A wonderful and inspiring success story

Published on February 24, 2010 in unsung heroes. 0 Comments
By Scott Allison and George Goethals

Born with fibular hemimelia — missing fibula bones — Aimee Mullins remembers hating her physical therapy sessions as a child. She had to do innumerable repetitive exercises that involved using her legs to bend thick elastic bands to build up her muscles. She hated them and tried to bargain with her doctor to avoid doing them.

Her doctor told her, “Aimee, you are such a strong and powerful little girl, I think you’re going to break one of these bands. When you do break it, I’m going to give you $100.”

With these words, her doctor forever changed her worldview. “What he effectively did for me was re-shape an awful daily occurrence into a new and promising experience for me. I have to wonder to what extent his vision and his declaration of me as a strong and powerful little girl shaped my own view of myself as an inherently strong, powerful, and athletic person well into the future.”

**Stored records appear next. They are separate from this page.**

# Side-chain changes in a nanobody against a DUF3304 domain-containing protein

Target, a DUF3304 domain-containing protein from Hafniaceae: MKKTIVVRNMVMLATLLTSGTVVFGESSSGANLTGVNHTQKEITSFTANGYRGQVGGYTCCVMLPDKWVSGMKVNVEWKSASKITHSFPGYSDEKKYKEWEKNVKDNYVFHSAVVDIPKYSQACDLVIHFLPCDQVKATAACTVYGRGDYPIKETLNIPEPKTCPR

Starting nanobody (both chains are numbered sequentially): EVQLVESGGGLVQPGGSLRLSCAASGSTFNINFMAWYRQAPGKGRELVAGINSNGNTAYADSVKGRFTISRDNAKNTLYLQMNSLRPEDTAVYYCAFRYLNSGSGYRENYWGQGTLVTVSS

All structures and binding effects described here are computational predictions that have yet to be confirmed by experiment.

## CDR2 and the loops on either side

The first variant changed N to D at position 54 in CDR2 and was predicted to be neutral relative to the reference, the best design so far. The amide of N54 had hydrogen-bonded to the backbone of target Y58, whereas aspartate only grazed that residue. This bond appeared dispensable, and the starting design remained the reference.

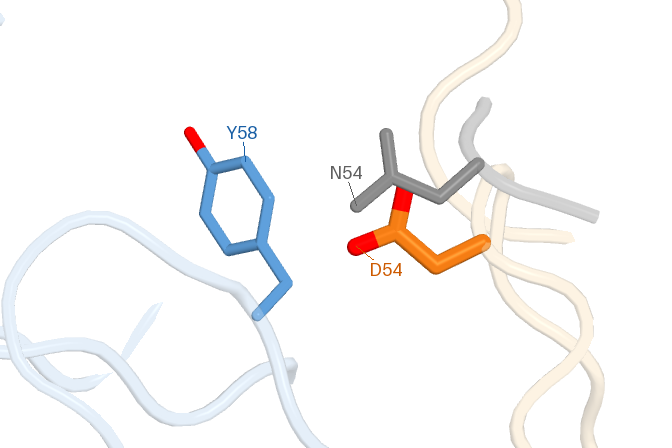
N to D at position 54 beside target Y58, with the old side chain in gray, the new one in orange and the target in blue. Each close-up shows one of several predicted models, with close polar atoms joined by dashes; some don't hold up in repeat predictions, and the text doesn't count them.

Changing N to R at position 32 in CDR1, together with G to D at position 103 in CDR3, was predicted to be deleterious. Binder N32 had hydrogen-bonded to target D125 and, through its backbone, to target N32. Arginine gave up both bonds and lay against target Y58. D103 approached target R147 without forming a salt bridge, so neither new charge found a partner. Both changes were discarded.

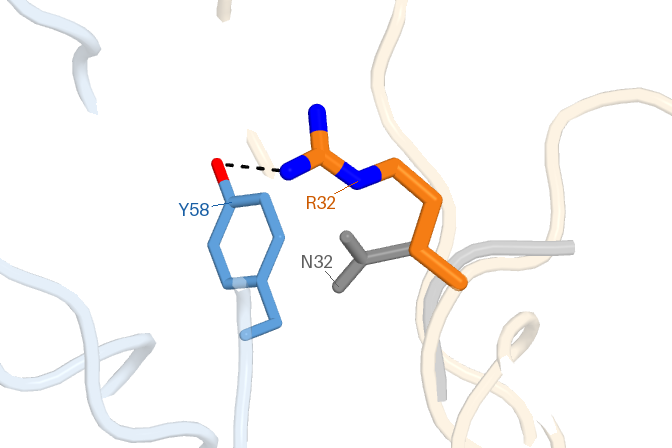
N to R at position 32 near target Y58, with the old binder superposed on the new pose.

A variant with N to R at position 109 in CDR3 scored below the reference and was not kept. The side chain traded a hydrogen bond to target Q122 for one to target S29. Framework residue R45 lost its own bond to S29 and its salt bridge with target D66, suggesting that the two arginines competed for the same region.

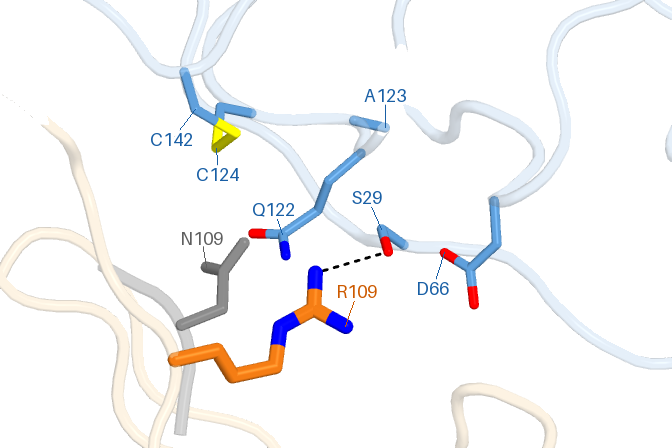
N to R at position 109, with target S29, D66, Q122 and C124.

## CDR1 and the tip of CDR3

By any measure, Mullins’ life has been a remarkable success story. Mullins competed in the Paralympics in 1996 in Atlanta, where she ran the 100-meter dash in 17.01 seconds and jumped 3.14 meters in the long-jump. She is a college graduate, actress, fashion model, and motivational speaker. Mullins works with numerous non-profit organizations and is President of the Women’s Sports Foundation.

“People have continually wanted to talk about overcoming adversity,” she says. “This phrase never sat right with me. Implicit in this phrase is the idea that success or happiness is about emerging on the other side of a challenging experience unscathed or unmarked by the experience. But in fact, we are changed. We are marked, of course, by a challenge, whether physically or emotionally, or both.

“I’m going to suggest that this is a good thing. Adversity isn’t an obstacle that we need to get around in order to resume living our life. It’s part of our life.

“I’m not trying to diminish the impact, the weight of a person’s struggle. There is adversity and challenge in life, and it’s all very real.

“The question isn’t whether you’re going to meet adversity. It’s how you’re going to meet it. And so our responsibility isn’t to shield those we care for from adversity, but to prepare them to meet it well. We do a disservice to our kids when we make them feel they aren’t equipped to adapt to adversity.

“Find those opportunities wrapped in adversity. Maybe the idea is not so much overcoming adversity. It’s opening ourselves up to it. It’s embracing it. Grappling with it. Maybe even dancing with it.

“Perhaps if we see adversity as natural, consistent, and useful, we’re less burdened by it. Darwin illustrated a truth about the human character. It’s not the strongest to survive, nor is it the most intelligent to survive. It is the one who is most adaptable to change. The human ability to survive and flourish is driven by the struggle of the human spirit. Transformation, adaptation is our greatest human skill. Perhaps until we are tested, we don’t know what we’re made of. Maybe that’s what adversity gives us: a sense of self, a sense of our own power.

“We can give ourselves a gift. We can re-imagine adversity as more than just tough times. Adversity is just change that we haven’t adapted ourselves to yet.”